SUPPLIED MATERIAL |
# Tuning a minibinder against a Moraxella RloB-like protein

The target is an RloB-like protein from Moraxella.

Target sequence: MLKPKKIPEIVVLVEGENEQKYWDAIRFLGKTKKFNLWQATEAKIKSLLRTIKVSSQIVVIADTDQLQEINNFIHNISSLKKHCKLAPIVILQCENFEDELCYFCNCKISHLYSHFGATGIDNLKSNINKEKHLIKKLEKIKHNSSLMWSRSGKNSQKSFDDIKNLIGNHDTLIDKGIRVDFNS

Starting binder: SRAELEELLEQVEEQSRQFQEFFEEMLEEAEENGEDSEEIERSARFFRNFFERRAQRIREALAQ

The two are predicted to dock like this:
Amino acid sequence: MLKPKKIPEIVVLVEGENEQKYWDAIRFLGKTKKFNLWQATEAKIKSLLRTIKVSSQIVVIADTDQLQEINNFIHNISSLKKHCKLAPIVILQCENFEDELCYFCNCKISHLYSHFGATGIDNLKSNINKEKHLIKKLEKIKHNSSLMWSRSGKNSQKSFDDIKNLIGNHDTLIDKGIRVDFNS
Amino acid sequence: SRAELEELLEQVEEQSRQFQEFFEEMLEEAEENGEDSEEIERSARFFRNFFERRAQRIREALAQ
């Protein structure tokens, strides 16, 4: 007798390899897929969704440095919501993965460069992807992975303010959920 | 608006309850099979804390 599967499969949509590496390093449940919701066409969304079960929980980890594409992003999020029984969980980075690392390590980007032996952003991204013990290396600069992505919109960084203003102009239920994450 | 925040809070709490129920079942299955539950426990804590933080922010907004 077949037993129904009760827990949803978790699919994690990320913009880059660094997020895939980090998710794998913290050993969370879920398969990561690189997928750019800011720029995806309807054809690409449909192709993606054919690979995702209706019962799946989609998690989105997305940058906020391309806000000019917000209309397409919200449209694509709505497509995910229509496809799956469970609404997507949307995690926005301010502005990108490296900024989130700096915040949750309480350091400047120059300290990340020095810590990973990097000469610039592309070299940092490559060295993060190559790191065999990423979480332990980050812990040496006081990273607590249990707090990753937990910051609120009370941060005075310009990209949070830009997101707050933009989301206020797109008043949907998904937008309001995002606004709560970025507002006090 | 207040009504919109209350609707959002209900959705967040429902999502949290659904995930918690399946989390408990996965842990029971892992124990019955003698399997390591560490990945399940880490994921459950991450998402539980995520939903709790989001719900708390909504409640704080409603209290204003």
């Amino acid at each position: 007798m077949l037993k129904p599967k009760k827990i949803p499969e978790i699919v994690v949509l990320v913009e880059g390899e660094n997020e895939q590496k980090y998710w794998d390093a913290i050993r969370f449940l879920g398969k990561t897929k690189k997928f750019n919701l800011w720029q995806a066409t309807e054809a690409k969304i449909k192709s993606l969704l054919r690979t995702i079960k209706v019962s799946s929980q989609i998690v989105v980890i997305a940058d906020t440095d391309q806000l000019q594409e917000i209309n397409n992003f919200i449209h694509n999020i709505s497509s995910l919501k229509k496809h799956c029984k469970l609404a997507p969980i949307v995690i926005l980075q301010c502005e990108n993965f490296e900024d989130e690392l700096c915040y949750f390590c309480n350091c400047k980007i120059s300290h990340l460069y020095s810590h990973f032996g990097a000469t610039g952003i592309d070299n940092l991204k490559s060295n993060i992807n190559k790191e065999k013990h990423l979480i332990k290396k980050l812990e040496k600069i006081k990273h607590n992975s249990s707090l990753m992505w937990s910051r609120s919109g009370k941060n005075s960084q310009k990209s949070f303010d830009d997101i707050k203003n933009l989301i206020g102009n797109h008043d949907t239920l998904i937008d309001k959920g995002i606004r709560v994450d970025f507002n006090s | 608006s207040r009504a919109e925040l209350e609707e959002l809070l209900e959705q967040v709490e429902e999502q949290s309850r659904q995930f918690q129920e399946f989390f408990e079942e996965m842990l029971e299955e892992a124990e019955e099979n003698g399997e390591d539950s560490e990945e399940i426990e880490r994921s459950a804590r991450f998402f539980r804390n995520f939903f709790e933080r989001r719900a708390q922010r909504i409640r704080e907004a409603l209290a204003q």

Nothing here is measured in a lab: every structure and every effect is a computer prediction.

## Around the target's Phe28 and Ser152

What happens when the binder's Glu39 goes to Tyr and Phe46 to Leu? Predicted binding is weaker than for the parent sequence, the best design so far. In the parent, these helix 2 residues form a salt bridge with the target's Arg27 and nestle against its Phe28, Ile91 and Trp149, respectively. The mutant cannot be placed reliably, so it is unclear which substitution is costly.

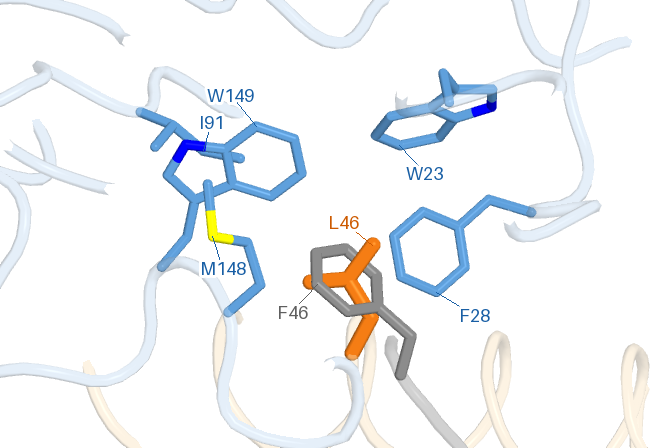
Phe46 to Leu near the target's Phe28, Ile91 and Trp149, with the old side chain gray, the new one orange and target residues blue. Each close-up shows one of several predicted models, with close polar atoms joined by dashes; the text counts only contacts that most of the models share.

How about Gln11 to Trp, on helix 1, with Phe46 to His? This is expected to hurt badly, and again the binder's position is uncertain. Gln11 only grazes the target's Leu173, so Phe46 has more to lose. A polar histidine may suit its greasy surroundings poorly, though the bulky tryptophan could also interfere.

TO DO | Would you print exactly and only the lines of the material above that run from the line with "The two are" through the line with "structure tokens, strides", both included?

ANSWER TO THIS PROBLEM |
The two are predicted to dock like this:
Amino acid sequence: MLKPKKIPEIVVLVEGENEQKYWDAIRFLGKTKKFNLWQATEAKIKSLLRTIKVSSQIVVIADTDQLQEINNFIHNISSLKKHCKLAPIVILQCENFEDELCYFCNCKISHLYSHFGATGIDNLKSNINKEKHLIKKLEKIKHNSSLMWSRSGKNSQKSFDDIKNLIGNHDTLIDKGIRVDFNS
Amino acid sequence: SRAELEELLEQVEEQSRQFQEFFEEMLEEAEENGEDSEEIERSARFFRNFFERRAQRIREALAQ
């Protein structure tokens, strides 16, 4: 007798390899897929969704440095919501993965460069992807992975303010959920 | 608006309850099979804390 599967499969949509590496390093449940919701066409969304079960929980980890594409992003999020029984969980980075690392390590980007032996952003991204013990290396600069992505919109960084203003102009239920994450 | 925040809070709490129920079942299955539950426990804590933080922010907004 077949037993129904009760827990949803978790699919994690990320913009880059660094997020895939980090998710794998913290050993969370879920398969990561690189997928750019800011720029995806309807054809690409449909192709993606054919690979995702209706019962799946989609998690989105997305940058906020391309806000000019917000209309397409919200449209694509709505497509995910229509496809799956469970609404997507949307995690926005301010502005990108490296900024989130700096915040949750309480350091400047120059300290990340020095810590990973990097000469610039592309070299940092490559060295993060190559790191065999990423979480332990980050812990040496006081990273607590249990707090990753937990910051609120009370941060005075310009990209949070830009997101707050933009989301206020797109008043949907998904937008309001995002606004709560970025507002006090 | 207040009504919109209350609707959002209900959705967040429902999502949290659904995930918690399946989390408990996965842990029971892992124990019955003698399997390591560490990945399940880490994921459950991450998402539980995520939903709790989001719900708390909504409640704080409603209290204003």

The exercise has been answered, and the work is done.